Annex C Finance
1. This annex contains more information on how we arrived at the estimate of £1.283 billion for a replacement 7 year programme for 2021 – 2027.
|Fund||Resource or Capital||Average allocation per annum £m||Total £m|
|European Structural Funds – ESF and ERDF (ESIF)||Resource||162||1,134,000|
|European Territorial Co-operation Programmes (ETC)||Resource||14||98,000|
Calculations for ESIF and ETC
Uprating the Current Programme
- Multiannual Financial Framework (MFF) 7 year timeframe: £1,130 million
- Average Annual amount: £162 million
- We have used the initial programme value based on the 2014-2020 EU Cohesion policy rules and does not take account of de-commitments which have taken place over the course of the programme.
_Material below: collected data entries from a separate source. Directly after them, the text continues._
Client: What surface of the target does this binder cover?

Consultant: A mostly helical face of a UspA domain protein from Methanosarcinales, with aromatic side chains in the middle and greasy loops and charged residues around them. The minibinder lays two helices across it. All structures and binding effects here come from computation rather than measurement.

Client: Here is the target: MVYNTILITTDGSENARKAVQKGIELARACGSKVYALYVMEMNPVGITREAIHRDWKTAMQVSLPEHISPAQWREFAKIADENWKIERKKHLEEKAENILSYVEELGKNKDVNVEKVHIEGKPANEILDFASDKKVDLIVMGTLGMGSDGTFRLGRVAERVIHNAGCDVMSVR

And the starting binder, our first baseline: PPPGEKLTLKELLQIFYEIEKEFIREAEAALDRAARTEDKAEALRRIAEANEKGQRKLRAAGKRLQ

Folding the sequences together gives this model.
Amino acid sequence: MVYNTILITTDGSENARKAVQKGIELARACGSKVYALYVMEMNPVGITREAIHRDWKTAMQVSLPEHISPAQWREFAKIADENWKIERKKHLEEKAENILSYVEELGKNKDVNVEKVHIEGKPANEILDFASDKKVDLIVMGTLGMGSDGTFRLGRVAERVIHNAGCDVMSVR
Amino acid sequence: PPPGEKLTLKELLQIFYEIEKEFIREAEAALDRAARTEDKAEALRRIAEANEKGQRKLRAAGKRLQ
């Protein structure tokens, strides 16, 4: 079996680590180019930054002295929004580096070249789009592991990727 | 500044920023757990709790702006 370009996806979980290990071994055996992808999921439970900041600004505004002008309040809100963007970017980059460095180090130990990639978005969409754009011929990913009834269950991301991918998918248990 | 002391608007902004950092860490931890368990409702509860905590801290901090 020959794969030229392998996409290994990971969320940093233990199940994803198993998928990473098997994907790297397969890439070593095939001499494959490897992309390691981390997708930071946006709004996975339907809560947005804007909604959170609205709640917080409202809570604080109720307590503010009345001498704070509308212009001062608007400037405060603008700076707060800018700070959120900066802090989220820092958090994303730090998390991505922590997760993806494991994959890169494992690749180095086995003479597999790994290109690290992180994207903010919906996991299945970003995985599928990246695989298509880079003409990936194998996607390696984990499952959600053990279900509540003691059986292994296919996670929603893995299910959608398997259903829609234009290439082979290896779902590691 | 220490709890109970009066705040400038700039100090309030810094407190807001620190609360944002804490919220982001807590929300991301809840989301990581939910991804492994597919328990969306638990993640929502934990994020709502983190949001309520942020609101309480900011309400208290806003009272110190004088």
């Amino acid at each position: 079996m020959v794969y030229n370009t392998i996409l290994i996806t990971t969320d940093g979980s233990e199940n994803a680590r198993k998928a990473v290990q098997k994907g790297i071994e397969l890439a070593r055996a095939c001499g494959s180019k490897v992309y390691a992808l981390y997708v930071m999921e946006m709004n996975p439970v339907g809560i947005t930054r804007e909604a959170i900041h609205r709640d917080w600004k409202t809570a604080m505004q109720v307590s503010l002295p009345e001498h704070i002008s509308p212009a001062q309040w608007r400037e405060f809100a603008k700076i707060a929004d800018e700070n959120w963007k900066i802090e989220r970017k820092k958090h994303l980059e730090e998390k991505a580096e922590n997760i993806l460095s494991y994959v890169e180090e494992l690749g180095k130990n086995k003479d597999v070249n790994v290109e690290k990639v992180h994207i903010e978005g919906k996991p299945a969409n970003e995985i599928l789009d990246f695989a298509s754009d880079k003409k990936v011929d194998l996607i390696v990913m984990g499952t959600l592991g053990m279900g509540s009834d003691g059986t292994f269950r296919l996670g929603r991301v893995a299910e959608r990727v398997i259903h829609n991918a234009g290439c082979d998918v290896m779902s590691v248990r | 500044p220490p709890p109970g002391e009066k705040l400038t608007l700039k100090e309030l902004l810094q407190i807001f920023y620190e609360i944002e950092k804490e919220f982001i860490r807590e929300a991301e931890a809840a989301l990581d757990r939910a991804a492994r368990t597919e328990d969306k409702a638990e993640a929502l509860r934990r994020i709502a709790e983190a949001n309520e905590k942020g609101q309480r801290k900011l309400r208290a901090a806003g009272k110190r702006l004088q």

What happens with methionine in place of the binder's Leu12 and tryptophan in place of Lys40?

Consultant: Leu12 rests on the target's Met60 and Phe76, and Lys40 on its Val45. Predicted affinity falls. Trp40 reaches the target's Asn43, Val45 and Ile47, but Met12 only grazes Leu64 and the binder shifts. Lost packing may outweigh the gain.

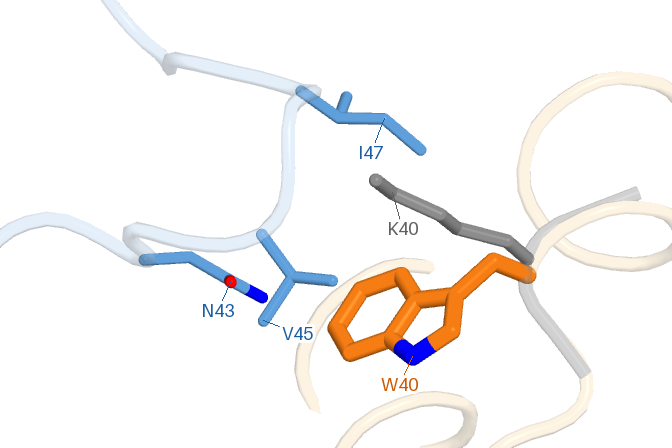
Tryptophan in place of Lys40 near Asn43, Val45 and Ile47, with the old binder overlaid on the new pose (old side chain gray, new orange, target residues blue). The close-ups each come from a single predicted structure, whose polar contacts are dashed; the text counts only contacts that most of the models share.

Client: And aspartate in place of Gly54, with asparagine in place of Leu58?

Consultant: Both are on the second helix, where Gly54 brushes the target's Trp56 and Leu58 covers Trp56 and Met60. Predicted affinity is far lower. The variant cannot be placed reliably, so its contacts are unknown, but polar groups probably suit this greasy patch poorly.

- To arrive at the Multi-Annual Financial Framework (MFF) 7 year figure, we took the total amount allocated in Euros to Scotland for the 14-20 programme following the 2017 adjustment (€944 million or 8.4% of UK total), uprated it for inflation, and used a standard exchange rate of £1: €1.10 to give a figure of £1,130 million for the ESF and ERDF programmes.
- The exchange rate is the taken from Table 3.10 of the OBR Economic and Fiscal Forecast paper of March 2019 and is the average of the forecast rates from 20/21 onwards. For comparison the current exchange rate is £1: €1.10583.
- We have calculated the likely ceiling based on the EU capping rule however, it is not entirely clear from the draft regulation how this would be calculated.
Adding Assumption for European Territorial Cooperation Programmes (ETC)
- MFF 7 year timeframe: £98.0 million
- Average Annual amount: £14.0 million
- The ETC is not allocated in the same way as other cohesion funds – it is determined by Scotland's success in bidding for projects under the various operations. We have therefore calculated Scotland's possible share using the current benefit to Scotland, as at February 2020, uprated for the same inflationary forecast and exchange rate estimates as those in the calculation of cohesion funding.
Calculations for LEADER
- MFF 7 year timeframe: £50.8 million
- Average Annual amount: £7.263 million
Assumptions and Caveats
- The consultation responses recommended a multiannual programme of at least 5 years if not longer. As the European funding operates in 7 year cycles, we have assumed that allocations will be for a 7 year replacement programme.
- We used a standard exchange rate of £1: €1.10. This is the taken from Table 3.10 of the OBR Economic and Fiscal Forecast paper of March 2019 and is the average of the forecast rates from 20/21 onwards. For comparison the current exchange rate is £1: €1.10583.
- The EU Cohesion rules (Article 11) notes that a cap of 108% applies to allocations - i.e. Member States can only receive a maximum of 108% of their 14-20 allocation.
Points to note
- As European Policy Research Centre research states: "Importantly, there is not necessarily a direct link between the regional amounts generated through the formulae and the final allocation to Operational Programmes. Accordingly, the allocation of funding within the UK would not necessarily follow the Commission's methodology; in the past it has been based on a political agreement between the UK Government and the devolved administrations".
- There are other ways in which we could calculate a baseline figure. However, looking to similar and previous programmes, such as allocations across Local Enterprise Partnerships for the existing ESIF programme in England or how city and growth deal settlements were arrived at, there is little transparency about this how these decisions were made.
- As noted in a judgement regarding allocations of structural funds in England, "There is no "right" answer prescribed by the EU Treaty or the 2013 Regulation to the question how EU Structural Funds should be distributed within a Member State. There is not even any clear principle on which this should be done. Instead, the Secretary of State was required to make a complex evaluation of a wide range of overlapping criteria, all of which involved difficult and sometimes technical judgments about matters of social and economic policy". Whilst we are now in a post structural funds world, this comment remains apposite.
- European Structural Funds and State Aid Division take cognisance of the potential implications associated with multi-year funding of a Shared Prosperity Fund and would advocate that in all cases funding should be given sufficient flexibility to allow acceleration and deceleration of programmes across multiple years without impact to overall funding levels. Further consideration is required as to how the ultimate funding methodology impacts on the current fiscal framework and the Scottish Government's reserve capabilities.